Per oltre vent’anni marito e moglie hanno scelto di isolarsi e di chiudere ogni tipo di relazione col mondo esterno. Hanno deciso di bastarsi, compiendo viaggi favolosi in giro per il mondo. Amavano la natura, motivo per cui già in vita avevano destinato con delle donazioni parte del loro patrimonio ad associazioni legate alla tutela dell’ambiente e degli animali. Erano diventati soci del Wwf negli anni Ottanta e hanno deciso di lasciare tutto a quell’ente che, nei prossimi mesi, oltre alla villa di Montericco erediterà alcune proprietà di Nizzola nel Mantovano.
Maria Teresa si era trasferita da giovane per motivi di studio a Verona, dove era scoccata la scintilla con Marco Steffenoni. Lui si era laureato all’Università di Padova in Medicina e Chirurgia nel 1977, iscrivendosi poi all’albo degli odontoiatri. Aveva aperto uno studio in centro a Verona, in via Cappello, a due passi dalla Casa di Giulietta. La coppia non era mai stata particolarmente socievole. In quella villa a Montericco aveva ospitato alcuni studenti universitari, ma negli ultimi tempi aveva deciso di non vedere più nessuno girovagare per casa. E anche al giardiniere, che curava le piante, a un certo punto è stato detto di non venire più. Persino i vicini avevano raccontato di non conoscere gli Steffenoni e di aver visto raramente qualcuno entrare nella loro dimora.
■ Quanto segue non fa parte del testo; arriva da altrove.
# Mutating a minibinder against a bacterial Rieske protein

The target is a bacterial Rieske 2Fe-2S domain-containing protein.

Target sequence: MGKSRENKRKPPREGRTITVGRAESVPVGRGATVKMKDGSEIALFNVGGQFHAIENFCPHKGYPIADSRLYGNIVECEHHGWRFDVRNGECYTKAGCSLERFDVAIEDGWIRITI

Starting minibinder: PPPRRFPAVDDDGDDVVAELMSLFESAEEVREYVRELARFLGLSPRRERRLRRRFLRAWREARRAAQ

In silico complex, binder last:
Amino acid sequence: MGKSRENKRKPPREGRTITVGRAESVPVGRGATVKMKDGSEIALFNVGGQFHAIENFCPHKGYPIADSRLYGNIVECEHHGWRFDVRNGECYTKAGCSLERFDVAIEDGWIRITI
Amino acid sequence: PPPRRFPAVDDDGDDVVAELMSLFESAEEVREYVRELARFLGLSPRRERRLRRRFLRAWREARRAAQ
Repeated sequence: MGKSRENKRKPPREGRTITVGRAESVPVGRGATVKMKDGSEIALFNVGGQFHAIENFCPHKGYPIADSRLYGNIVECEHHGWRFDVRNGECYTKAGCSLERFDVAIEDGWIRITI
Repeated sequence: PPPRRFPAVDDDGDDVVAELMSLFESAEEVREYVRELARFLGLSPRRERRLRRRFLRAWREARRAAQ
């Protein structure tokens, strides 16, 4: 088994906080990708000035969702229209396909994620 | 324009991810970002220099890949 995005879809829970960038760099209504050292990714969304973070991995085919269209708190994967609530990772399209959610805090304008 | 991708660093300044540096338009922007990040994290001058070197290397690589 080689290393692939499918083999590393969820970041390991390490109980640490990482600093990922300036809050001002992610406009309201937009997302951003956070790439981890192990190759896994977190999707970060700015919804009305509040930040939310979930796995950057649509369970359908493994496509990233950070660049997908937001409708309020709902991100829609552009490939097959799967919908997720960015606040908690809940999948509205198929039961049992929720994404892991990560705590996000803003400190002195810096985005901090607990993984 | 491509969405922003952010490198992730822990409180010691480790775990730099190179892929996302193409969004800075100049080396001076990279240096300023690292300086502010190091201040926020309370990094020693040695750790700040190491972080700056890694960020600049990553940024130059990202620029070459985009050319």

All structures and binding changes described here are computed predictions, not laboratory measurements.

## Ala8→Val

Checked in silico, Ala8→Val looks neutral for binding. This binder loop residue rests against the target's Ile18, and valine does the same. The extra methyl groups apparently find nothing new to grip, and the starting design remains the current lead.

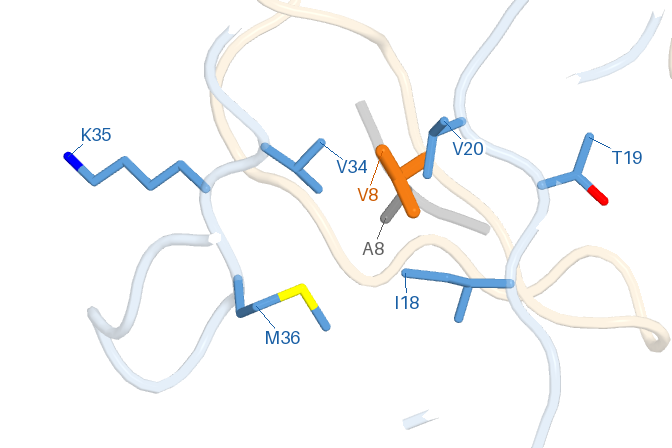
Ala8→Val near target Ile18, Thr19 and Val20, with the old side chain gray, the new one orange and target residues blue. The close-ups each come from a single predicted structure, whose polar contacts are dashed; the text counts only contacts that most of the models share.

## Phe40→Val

Quella misteriosa villa, tra le colline di Montericco e al confine tra Verona e Negrar di Valpolicella, ha attirato l’anno scorso la curiosità degli esploratori urbani e dei ladri, che non si sono fatti sfuggire una ghiotta occasione. Dopo la scoperta dei corpi mummificati, i sigilli posti sul cancello esterno dalla polizia sono stati più volte violati. La dimora è stata saccheggiata e sono stati portati via numerosi oggetti di valore acquistati da Marco e Maria Teresa nei loro viaggi, diversi quadri e alcuni pezzi delle loro auto di lusso. La villa della coppia era diventata anche il luogo di ritrovo per alcuni urbex, che si erano organizzati persino da Trieste e da Treviso per visitarla nel giorno di Pasquetta. Un appuntamento che è poi saltato dopo l’ennesima incursione dei ladri e l’intervento delle forze dell’ordine.